About Deformations

Deformations let you animate bitmap or vector-based graphics, including gradients and textures. Deformations act as a skeleton with limbs and articulations you can bend, reshape, and curve. You can deform a character made out of one, or many, drawing or image layers and make it move as if it were a cut-out puppet. A deformation skeleton is composed of deformation nodes, which are the various pieces (here represented as layers or nodes) required to articulate or deform your drawings, such as a series of bones or game bones—see Deformation Nodes.

Main Types of Deformers

These are the types of deformations.

Bone Deformation

The Bone deformation allows you to create a skeleton structure in which the parent bone moves the child bone. The Bone deformation is useful when animating the extremities of a character, such as the arms or legs, adding fluidity and a natural feel to the animation. It can be manipulated to rotate a limb at an articulation joint and to shorten or elongate the extremities of a limb.
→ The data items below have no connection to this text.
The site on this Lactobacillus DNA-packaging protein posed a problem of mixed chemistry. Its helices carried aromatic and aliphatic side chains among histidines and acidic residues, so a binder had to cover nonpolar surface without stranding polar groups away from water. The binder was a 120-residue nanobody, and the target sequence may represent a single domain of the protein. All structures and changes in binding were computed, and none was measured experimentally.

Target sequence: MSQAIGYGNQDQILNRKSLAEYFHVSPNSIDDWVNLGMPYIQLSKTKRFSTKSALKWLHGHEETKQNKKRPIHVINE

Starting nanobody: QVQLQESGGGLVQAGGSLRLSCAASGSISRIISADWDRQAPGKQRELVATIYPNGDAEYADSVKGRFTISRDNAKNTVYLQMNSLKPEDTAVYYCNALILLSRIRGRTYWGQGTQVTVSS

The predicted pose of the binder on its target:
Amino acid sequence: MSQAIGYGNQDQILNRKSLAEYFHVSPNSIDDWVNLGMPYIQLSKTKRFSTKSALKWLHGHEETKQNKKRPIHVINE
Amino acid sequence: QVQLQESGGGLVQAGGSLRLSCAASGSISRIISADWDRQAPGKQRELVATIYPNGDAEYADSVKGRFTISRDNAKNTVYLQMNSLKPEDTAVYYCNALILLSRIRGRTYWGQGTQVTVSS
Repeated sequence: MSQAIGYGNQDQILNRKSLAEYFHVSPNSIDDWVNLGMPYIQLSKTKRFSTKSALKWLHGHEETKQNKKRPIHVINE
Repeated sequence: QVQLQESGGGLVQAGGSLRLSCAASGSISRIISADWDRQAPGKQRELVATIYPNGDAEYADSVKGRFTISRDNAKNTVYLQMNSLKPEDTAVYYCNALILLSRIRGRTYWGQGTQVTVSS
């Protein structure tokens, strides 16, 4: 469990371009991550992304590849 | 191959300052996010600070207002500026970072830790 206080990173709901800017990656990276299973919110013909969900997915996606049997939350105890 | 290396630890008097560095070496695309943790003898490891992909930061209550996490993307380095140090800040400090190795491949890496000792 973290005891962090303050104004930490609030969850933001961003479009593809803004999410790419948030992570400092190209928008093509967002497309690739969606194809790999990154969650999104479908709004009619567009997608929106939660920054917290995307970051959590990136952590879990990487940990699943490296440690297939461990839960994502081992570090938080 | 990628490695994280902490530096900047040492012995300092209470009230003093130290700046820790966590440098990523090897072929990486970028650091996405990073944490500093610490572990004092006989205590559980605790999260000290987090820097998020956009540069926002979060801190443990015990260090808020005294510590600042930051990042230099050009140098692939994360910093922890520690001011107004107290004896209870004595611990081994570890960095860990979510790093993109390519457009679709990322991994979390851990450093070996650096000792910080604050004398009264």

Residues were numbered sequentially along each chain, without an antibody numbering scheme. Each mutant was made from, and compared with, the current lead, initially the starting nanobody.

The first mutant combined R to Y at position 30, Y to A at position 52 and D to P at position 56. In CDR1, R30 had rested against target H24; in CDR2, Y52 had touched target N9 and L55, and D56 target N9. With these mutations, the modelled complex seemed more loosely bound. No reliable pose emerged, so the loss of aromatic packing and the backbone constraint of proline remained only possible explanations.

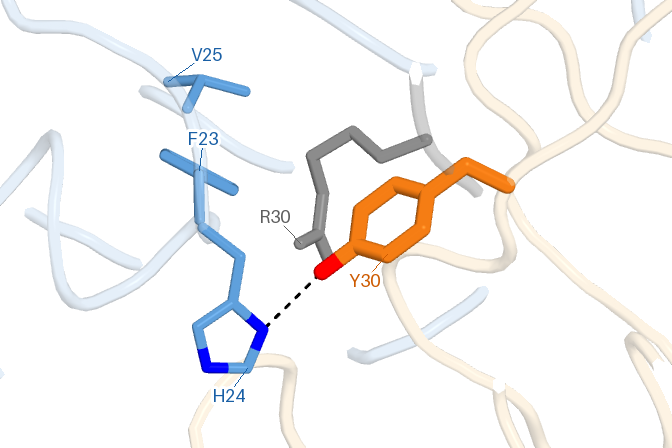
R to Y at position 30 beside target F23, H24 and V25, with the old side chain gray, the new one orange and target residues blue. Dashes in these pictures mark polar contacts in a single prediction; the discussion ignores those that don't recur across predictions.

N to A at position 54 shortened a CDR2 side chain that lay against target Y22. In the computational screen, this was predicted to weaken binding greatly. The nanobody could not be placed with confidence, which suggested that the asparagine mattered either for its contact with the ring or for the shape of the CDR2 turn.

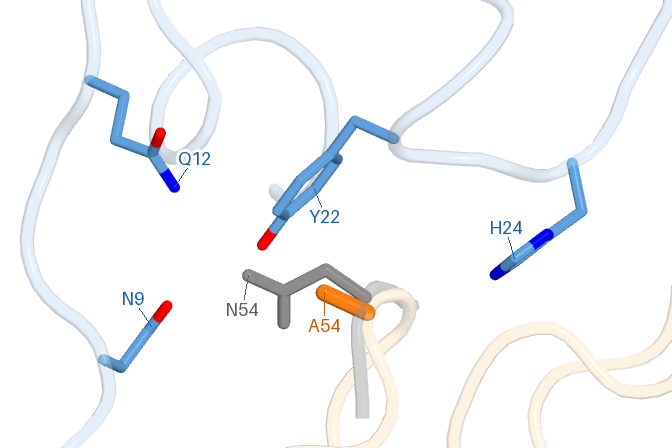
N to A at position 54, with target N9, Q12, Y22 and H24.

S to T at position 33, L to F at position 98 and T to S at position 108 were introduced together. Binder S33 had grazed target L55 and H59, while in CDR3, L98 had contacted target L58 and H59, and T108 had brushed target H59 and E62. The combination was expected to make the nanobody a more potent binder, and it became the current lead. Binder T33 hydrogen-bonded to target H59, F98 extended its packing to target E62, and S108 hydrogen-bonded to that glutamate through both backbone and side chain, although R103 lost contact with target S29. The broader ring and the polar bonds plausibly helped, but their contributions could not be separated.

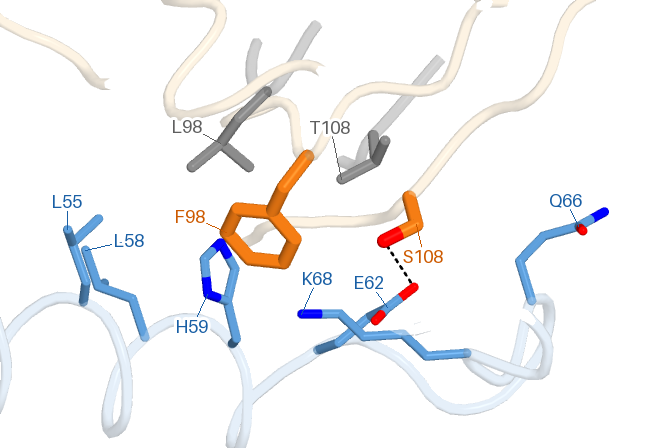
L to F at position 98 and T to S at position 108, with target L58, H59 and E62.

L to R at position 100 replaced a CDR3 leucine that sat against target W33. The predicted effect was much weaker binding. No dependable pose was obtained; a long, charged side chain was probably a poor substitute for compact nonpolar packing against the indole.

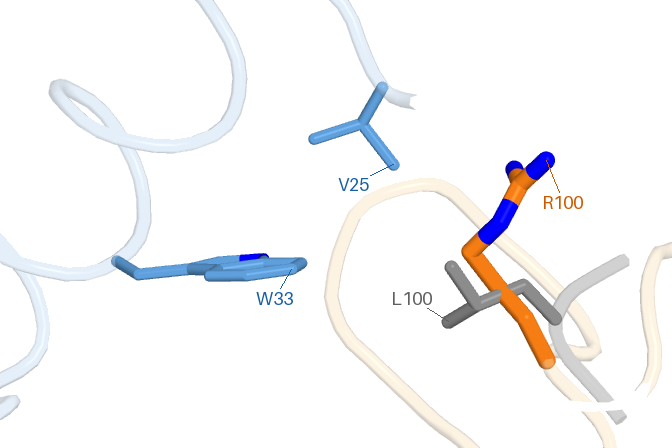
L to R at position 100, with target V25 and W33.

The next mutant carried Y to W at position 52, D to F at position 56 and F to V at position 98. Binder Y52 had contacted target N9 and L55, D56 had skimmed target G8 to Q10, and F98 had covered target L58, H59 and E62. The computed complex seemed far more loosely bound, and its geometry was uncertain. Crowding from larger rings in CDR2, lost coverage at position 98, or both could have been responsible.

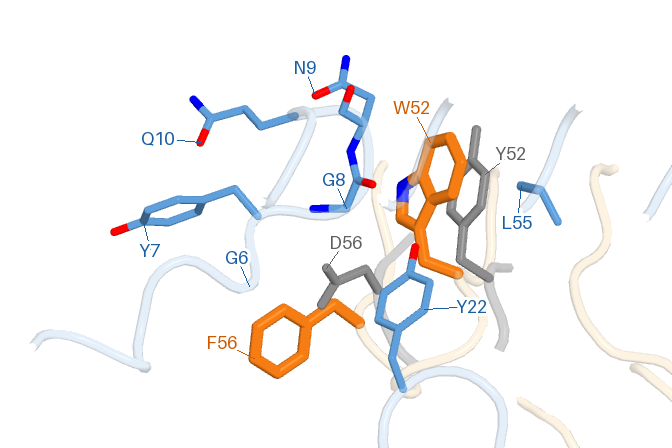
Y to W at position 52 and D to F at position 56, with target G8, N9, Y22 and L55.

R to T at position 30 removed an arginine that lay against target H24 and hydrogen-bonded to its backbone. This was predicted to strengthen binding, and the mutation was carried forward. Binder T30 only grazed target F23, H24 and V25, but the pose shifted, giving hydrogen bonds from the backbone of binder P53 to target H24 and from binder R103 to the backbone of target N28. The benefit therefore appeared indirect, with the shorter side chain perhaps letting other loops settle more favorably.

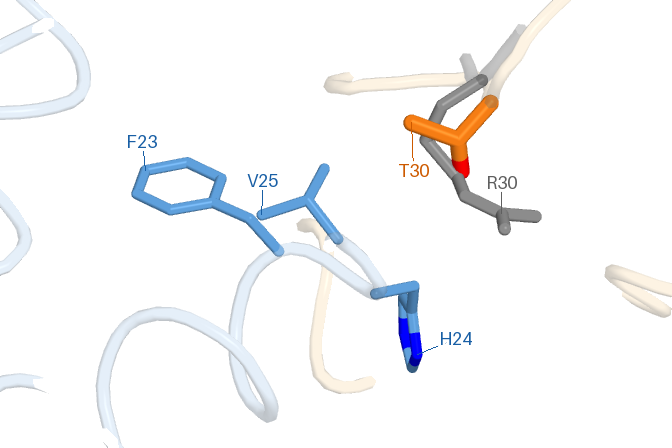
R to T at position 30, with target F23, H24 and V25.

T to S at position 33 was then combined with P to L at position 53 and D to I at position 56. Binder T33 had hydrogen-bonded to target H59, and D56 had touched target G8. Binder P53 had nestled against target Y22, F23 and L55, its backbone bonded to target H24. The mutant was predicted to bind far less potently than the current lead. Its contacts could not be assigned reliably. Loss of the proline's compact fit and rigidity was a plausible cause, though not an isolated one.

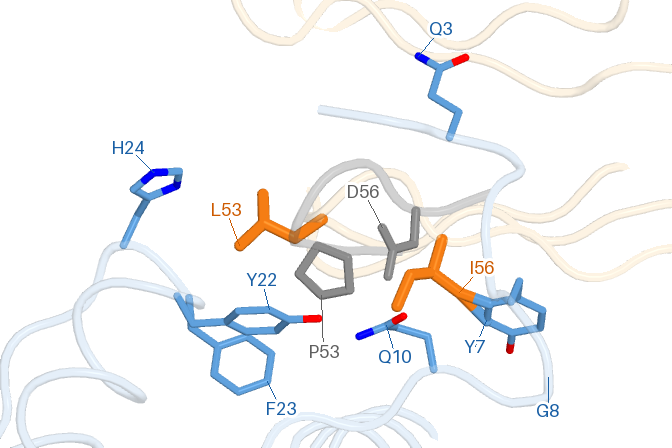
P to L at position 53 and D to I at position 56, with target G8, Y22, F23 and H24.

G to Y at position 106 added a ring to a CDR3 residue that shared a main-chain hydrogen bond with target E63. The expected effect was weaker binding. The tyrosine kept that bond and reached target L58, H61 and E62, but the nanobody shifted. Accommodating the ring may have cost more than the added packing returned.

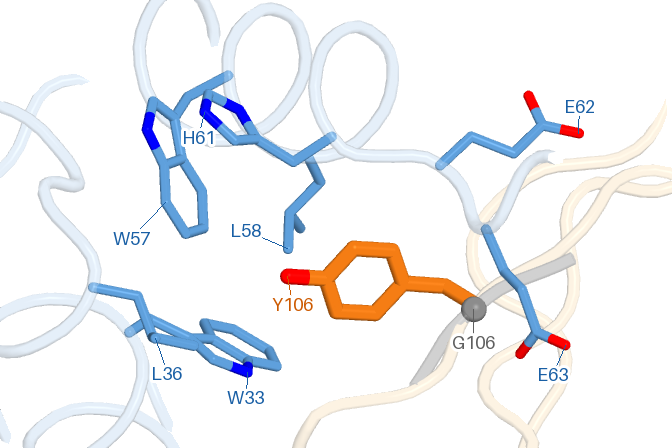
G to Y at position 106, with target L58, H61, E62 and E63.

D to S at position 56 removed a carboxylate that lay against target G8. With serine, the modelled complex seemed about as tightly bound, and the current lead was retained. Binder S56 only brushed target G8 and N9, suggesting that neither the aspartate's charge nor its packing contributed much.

It's also quite handy for bending the torso.

NOTE: If you are creating a rig to be used in a game, use the Game Bone deformation.

Game Bone Deformation

The Game Bone deformation is very similar to the Bone deformation and allows you to create a skeleton structure in which the parent bone moves the child bone. The difference is that the Game Bone deformation is optimized to export to game engines, mainly Unity.
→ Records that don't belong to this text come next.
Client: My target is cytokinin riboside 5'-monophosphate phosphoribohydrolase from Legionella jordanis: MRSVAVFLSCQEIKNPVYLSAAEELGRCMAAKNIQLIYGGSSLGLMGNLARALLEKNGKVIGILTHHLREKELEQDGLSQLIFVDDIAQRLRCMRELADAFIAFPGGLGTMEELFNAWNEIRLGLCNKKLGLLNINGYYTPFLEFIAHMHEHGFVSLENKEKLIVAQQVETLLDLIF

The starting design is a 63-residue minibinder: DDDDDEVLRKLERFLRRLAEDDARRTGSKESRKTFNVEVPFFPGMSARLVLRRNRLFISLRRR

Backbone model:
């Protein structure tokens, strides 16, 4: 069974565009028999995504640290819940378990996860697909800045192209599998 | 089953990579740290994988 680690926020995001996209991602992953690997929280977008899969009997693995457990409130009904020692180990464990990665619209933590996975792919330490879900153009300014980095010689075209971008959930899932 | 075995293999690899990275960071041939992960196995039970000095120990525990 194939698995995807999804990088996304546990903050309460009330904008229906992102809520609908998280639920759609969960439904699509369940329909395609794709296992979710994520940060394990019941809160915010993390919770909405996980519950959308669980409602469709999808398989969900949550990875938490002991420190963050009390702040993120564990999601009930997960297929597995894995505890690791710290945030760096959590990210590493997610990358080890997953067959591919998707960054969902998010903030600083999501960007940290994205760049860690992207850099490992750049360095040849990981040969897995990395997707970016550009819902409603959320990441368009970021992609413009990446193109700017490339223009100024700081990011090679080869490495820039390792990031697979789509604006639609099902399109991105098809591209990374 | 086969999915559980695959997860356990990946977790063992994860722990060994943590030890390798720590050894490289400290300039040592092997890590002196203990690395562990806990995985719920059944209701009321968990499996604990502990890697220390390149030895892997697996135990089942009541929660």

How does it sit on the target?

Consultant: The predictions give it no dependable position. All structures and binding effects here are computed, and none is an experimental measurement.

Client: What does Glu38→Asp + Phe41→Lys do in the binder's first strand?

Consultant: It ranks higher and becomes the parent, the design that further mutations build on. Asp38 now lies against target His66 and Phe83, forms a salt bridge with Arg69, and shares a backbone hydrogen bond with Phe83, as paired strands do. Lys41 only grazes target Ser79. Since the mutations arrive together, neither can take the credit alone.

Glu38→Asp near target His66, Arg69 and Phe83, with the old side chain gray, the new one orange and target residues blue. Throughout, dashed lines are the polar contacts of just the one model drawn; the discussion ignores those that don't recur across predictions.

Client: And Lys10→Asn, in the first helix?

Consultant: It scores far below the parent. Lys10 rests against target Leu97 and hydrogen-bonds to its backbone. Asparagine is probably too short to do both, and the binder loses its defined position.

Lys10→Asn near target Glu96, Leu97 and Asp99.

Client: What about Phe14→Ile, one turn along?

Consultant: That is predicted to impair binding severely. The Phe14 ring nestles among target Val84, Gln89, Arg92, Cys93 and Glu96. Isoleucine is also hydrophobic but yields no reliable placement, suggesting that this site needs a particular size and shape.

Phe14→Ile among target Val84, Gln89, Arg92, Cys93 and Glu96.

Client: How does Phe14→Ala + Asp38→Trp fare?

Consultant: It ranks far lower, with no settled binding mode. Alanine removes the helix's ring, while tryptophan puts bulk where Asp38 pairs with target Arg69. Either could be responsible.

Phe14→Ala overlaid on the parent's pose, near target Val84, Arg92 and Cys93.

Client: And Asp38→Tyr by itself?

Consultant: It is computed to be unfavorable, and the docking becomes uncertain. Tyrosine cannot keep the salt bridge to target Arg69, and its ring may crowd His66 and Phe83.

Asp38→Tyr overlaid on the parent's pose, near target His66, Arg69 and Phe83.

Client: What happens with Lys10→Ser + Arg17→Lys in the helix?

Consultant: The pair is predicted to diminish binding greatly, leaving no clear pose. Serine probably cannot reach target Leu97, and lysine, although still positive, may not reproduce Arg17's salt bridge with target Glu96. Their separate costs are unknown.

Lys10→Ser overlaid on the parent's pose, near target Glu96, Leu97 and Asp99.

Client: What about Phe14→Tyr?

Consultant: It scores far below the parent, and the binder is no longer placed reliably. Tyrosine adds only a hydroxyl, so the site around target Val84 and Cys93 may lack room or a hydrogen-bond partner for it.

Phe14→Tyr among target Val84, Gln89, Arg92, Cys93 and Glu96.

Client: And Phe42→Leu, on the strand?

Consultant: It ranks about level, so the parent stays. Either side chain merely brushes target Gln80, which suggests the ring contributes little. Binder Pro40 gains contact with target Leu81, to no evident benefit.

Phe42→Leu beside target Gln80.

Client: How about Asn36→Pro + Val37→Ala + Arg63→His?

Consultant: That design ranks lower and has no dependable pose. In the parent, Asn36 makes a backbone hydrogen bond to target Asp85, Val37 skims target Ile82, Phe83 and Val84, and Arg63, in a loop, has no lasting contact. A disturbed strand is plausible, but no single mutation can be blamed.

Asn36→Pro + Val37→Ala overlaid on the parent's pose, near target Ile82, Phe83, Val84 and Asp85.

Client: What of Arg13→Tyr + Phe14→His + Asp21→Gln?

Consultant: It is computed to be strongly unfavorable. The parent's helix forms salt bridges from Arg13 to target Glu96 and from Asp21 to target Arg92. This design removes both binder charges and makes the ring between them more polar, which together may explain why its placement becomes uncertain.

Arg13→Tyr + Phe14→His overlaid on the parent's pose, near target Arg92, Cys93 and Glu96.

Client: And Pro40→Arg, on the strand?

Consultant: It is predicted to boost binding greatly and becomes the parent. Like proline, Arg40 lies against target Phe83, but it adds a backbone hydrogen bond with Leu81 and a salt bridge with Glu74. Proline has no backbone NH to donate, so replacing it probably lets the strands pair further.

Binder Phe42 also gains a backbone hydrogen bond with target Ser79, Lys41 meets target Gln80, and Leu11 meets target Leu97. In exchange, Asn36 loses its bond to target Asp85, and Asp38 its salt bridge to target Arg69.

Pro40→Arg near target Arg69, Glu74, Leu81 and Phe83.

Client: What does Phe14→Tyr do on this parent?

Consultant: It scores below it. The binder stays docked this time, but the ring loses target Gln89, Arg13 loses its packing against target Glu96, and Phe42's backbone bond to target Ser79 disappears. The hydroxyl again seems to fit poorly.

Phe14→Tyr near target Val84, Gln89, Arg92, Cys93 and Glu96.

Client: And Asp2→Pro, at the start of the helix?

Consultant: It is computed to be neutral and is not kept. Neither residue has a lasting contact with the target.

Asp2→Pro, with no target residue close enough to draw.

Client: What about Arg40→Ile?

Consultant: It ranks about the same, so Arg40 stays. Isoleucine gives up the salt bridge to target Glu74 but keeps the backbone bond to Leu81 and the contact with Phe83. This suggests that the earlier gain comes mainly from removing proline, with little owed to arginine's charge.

The Game Bone deformation is mostly used when animating the extremities of a character, such as the arms or legs, adding fluidity and a natural feel to the animation. The Game Bone deformation can be manipulated to rotate a limb at an articulation joint and to shorten or elongate the extremities of a limb. It's also quite useful for bending the torso.

The main difference between the Bone and Game Bone deformations is that the Game Bone deformation doesn't have the Bias parameter. The rendered result is also different for the articulation folds. They are slightly rounded.